The Boundless Deep: Examining Early Tennyson's Troubled Years

The poet Tennyson emerged as a conflicted individual. He even composed a poem called The Two Voices, in which dual versions of the poet contemplated the merits of self-destruction. Within this revealing book, the author chooses to focus on the more obscure persona of the writer.

A Critical Year: 1850

In the year 1850 was decisive for Tennyson. He published the significant verse series In Memoriam, over which he had toiled for nearly two decades. As a result, he became both renowned and rich. He entered matrimony, subsequent to a extended engagement. Previously, he had been living in leased properties with his family members, or staying with unmarried companions in London, or living by himself in a dilapidated house on one of his home Lincolnshire's barren shores. At that point he moved into a residence where he could receive distinguished callers. He was appointed poet laureate. His existence as a celebrated individual began.

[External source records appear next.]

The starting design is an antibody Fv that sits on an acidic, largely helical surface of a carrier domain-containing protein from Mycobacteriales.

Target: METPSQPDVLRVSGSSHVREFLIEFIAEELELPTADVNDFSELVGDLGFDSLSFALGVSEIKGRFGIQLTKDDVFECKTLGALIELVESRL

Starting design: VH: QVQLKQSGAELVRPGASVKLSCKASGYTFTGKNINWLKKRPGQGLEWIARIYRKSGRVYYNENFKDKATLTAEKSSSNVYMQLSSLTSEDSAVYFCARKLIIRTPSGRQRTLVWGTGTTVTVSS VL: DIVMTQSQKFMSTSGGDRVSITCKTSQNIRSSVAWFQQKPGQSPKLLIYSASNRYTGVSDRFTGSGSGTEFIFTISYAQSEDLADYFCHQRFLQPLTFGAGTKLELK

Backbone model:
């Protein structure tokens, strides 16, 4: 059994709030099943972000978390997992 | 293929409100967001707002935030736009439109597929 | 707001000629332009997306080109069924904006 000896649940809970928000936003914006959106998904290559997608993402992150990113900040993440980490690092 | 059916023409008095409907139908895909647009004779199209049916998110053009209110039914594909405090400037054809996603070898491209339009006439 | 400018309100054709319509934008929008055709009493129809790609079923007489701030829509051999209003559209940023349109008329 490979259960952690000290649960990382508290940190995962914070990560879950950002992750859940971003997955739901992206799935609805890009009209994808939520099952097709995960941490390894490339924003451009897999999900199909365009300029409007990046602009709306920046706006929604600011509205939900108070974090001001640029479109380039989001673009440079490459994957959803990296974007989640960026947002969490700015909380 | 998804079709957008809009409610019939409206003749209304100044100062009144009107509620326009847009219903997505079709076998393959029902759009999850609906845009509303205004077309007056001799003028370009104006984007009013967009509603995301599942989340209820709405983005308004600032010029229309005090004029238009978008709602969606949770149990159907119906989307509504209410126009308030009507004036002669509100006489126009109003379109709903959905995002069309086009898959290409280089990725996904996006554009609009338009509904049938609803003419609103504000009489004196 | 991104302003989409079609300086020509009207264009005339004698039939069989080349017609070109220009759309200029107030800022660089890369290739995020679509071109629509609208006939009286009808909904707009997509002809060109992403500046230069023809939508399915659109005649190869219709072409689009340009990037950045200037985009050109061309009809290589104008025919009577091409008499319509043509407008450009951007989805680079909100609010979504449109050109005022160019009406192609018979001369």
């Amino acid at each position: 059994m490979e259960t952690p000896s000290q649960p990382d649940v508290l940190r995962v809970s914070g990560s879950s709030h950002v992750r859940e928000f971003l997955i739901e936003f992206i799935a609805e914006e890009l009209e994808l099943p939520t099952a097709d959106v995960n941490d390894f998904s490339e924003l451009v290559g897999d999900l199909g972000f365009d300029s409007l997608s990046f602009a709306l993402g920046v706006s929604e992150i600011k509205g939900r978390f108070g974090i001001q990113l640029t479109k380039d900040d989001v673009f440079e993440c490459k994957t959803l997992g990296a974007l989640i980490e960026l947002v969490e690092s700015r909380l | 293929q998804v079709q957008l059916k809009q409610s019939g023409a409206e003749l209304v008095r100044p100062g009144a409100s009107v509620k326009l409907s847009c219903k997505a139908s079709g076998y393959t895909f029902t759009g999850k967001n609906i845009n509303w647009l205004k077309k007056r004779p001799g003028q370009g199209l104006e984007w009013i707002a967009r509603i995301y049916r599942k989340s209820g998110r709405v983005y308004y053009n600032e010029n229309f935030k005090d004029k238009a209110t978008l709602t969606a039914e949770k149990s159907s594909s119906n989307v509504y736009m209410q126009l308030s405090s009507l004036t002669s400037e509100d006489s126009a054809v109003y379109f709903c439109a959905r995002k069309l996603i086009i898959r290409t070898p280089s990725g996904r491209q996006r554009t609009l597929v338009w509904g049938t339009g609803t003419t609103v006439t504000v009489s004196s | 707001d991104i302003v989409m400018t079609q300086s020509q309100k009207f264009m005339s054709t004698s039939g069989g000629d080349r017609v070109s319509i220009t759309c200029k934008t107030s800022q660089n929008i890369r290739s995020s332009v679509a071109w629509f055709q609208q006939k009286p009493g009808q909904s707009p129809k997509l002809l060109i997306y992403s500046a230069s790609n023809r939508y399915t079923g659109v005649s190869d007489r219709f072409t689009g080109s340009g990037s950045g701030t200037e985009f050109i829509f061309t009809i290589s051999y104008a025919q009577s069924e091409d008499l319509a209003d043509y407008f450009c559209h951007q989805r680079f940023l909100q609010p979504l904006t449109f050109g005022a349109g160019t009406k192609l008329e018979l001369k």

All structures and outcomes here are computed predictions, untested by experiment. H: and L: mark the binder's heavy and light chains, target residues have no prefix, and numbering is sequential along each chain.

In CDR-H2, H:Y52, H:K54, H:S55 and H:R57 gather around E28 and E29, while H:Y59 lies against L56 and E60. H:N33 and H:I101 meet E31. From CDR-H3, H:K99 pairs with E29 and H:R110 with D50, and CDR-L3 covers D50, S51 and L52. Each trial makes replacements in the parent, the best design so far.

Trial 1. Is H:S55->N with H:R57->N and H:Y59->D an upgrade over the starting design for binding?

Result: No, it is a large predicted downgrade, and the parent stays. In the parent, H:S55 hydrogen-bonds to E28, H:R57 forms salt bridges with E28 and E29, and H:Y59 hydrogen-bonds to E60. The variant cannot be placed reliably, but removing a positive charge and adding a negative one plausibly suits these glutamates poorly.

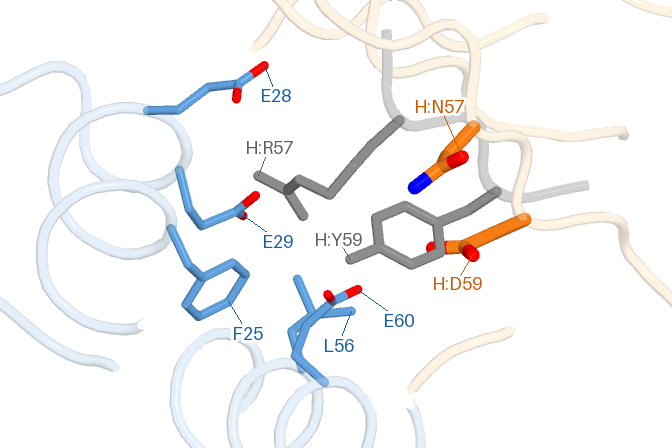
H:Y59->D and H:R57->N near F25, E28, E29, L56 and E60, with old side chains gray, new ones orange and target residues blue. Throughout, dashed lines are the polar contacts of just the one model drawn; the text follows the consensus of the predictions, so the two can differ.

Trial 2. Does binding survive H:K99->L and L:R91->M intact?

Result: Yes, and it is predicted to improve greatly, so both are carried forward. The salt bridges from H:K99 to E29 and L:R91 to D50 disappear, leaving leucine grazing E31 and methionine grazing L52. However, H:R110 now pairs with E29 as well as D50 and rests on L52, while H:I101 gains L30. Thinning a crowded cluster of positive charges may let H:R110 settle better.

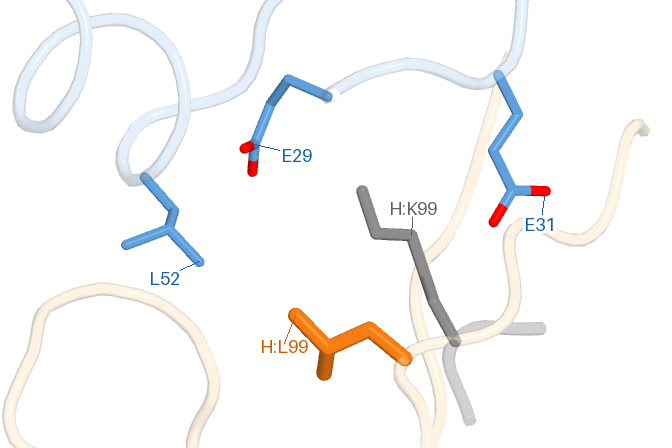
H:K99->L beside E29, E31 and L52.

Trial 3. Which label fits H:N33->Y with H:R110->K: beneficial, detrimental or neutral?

Starting in adolescence he was imposing, verging on magnetic. He was exceptionally tall, messy but attractive

Lineage Challenges

The Tennyson clan, wrote Alfred, were a “given to dark moods”, indicating inclined to emotional swings and sadness. His father, a hesitant clergyman, was irate and very often inebriated. There was an occurrence, the details of which are obscure, that resulted in the family cook being burned to death in the home kitchen. One of Alfred’s brothers was admitted to a mental institution as a youth and remained there for life. Another experienced severe despair and copied his father into drinking. A third developed an addiction to opium. Alfred himself endured periods of debilitating sadness and what he referred to as “bizarre fits”. His poem Maud is narrated by a madman: he must regularly have wondered whether he could become one himself.

The Intriguing Figure of Early Tennyson

From his teens he was imposing, even charismatic. He was very tall, messy but attractive. Prior to he began to wear a dark cloak and headwear, he could dominate a gathering. But, being raised crowded with his siblings – three brothers to an small space – as an adult he craved isolation, withdrawing into quiet when in groups, disappearing for individual excursions.

Existential Concerns and Turmoil of Belief

During his era, geologists, celestial observers and those “natural philosophers” who were starting to consider with Charles Darwin about the origin of species, were raising frightening queries. If the timeline of living beings had commenced eons before the appearance of the human race, then how to hold that the earth had been created for people's enjoyment? “It is inconceivable,” wrote Tennyson, “that the entire cosmos was simply made for mankind, who live on a insignificant sphere of a third-rate sun The modern viewing devices and lenses uncovered realms immensely huge and beings tiny beyond perception: how to maintain one’s belief, considering such evidence, in a God who had formed man in his own image? If dinosaurs had become extinct, then would the humanity do so too?

Repeating Themes: Mythical Beast and Companionship

The biographer weaves his narrative together with dual recurrent themes. The first he presents at the beginning – it is the concept of the mythical creature. Tennyson was a 20-year-old student when he composed his poem about it. In Holmes’s perspective, with its combination of “Nordic tales, “historical science, “futuristic ideas and the biblical text”, the 15-line poem introduces concepts to which Tennyson would keep returning. Its feeling of something immense, unspeakable and mournful, concealed inaccessible of human inquiry, prefigures the atmosphere of In Memoriam. It represents Tennyson’s emergence as a expert of metre and as the originator of symbols in which awful mystery is packed into a few strikingly evocative words.

The second motif is the counterpart. Where the imaginary sea monster epitomises all that is gloomy about Tennyson, his friendship with a genuine person, Edward FitzGerald, of whom he would say ““he was my closest companion”, conjures all that is fond and lighthearted in the artist. With him, Holmes reveals a side of Tennyson seldom before encountered. A Tennyson who, after reciting some of his most majestic lines with “grotesque grimness”, would suddenly chuckle heartily at his own seriousness. A Tennyson who, after seeing “dear old Fitz” at home, wrote a grateful note in verse describing him in his flower bed with his pet birds resting all over him, placing their “rosy feet … on back, wrist and lap”, and even on his skull. It’s an picture of pleasure perfectly adapted to FitzGerald’s great celebration of hedonism – his rendition of The Rubáiyát of Omar Khayyám. It also evokes the brilliant nonsense of the both writers' common acquaintance Edward Lear. It’s satisfying to be informed that Tennyson, the sad celebrated individual, was also the inspiration for Lear’s rhyme about the aged individual with a beard in which “a pair of owls and a fowl, four larks and a tiny creature” made their dwellings.

A Fascinating {Biography|Life Story|

Wayne Gregory
Wayne Gregory

A passionate chef and food writer specializing in Arctic cuisine, with years of experience exploring remote culinary traditions.